Tri-City Suns
- Founded: 2009
- Folded: 2011
- League: ABA: 2009–2011 ACPBL: 2011
- Team history: Tri-City Suns (2009–2011)
- Based in: Temple Hills, Maryland
- Arena: Progressive Christian Academy
- Colors: Black, orange
- Owner: Charles Thompson Monique Mathis
- Head coach: Tony Meeks
- Championships: 0
- Cheerleaders: TBD
- Dancers: TBD
- Mascot: TBD

= Tri-City Suns =

American basketball team (2009–2011)

The Tri-City Suns were a basketball team which played in the American Basketball Association (ABA) in the 2009–10 season and the Atlantic Coast Professional Basketball League (ACPBL) in 2011. Home games were played on the campus of Progressive Christian Academy in Temple Hills, Maryland.

The Suns were the only basketball team playing in Prince George's County. The Maryland Nighthawks played the 2004–05 season at The Show Place Arena in Upper Marlboro, but, prompted by poor attendance, moved to Rockville in Montgomery County the following season.

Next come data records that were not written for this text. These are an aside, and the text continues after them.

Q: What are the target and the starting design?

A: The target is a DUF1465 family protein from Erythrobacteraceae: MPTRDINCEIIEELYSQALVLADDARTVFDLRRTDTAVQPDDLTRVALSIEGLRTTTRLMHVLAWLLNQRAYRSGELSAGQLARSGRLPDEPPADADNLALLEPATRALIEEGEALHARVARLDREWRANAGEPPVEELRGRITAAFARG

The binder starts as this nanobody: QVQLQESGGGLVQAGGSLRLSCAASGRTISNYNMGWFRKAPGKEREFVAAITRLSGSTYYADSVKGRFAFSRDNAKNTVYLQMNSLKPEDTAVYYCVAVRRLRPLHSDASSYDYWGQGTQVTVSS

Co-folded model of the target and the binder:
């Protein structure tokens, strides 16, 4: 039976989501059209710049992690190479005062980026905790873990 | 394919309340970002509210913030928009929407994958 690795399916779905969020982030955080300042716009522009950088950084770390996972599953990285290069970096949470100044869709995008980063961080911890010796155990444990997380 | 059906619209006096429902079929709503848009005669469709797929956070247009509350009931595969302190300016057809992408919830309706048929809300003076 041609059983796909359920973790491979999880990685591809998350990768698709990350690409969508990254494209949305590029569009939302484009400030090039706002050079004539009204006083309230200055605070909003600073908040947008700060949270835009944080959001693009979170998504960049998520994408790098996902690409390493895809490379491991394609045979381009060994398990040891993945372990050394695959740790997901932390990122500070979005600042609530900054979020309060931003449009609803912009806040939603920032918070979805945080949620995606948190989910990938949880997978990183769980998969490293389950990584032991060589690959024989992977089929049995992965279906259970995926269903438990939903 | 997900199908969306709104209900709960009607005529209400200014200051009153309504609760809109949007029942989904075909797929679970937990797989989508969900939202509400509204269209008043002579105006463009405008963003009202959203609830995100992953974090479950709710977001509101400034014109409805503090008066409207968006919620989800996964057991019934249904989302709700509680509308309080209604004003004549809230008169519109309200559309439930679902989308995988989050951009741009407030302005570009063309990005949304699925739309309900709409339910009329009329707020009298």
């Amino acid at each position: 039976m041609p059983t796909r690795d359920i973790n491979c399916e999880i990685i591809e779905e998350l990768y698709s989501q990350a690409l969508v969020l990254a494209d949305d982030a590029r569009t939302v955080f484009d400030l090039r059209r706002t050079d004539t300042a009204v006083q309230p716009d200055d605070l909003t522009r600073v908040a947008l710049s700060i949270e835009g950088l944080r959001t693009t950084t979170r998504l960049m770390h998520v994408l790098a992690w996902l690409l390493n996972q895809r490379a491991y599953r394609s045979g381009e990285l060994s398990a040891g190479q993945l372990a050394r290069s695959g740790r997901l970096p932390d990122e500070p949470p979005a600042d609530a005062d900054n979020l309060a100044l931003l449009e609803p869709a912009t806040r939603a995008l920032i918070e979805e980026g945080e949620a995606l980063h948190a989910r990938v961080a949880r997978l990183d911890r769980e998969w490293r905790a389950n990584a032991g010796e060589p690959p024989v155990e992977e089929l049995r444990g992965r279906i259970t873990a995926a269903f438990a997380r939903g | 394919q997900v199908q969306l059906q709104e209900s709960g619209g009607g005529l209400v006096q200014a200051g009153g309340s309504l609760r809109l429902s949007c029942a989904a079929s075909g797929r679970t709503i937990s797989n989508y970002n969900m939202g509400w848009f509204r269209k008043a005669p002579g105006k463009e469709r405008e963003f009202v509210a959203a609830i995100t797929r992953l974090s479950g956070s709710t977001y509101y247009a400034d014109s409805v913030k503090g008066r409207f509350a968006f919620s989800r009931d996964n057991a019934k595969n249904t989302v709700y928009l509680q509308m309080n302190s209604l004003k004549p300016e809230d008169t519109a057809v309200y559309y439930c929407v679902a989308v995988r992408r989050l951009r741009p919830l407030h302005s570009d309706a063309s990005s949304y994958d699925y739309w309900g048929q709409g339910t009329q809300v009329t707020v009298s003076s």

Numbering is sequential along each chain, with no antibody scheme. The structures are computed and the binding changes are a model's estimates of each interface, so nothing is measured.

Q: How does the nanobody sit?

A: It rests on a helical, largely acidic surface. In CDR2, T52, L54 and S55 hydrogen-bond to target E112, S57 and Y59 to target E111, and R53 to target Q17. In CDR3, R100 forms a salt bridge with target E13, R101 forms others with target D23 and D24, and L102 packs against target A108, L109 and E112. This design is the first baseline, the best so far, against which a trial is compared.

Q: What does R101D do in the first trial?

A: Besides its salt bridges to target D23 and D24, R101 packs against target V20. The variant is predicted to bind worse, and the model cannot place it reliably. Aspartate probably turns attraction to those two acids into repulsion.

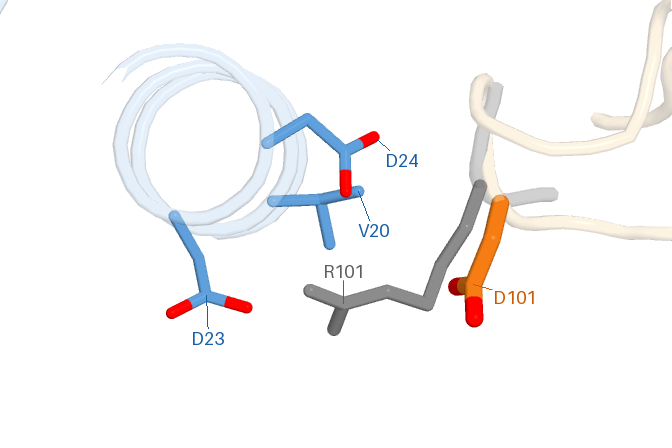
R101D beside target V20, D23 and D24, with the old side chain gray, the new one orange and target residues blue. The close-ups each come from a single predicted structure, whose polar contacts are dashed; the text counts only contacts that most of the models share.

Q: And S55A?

In January 2011, the Suns were recruited to replace the Washington GreenHawks (formerly the same Maryland Nighthawks) in the ACPBL which would be renamed the American Professional Basketball League (APBL) the following season.

Despite a January 1, 2013, announcement that the Suns would play in the ABA's 2013–14 season, and an undated announcement that they'd play in the APBL for the 2013–14 season, no reliable source indicates that they played after their 2011 ACPBL season.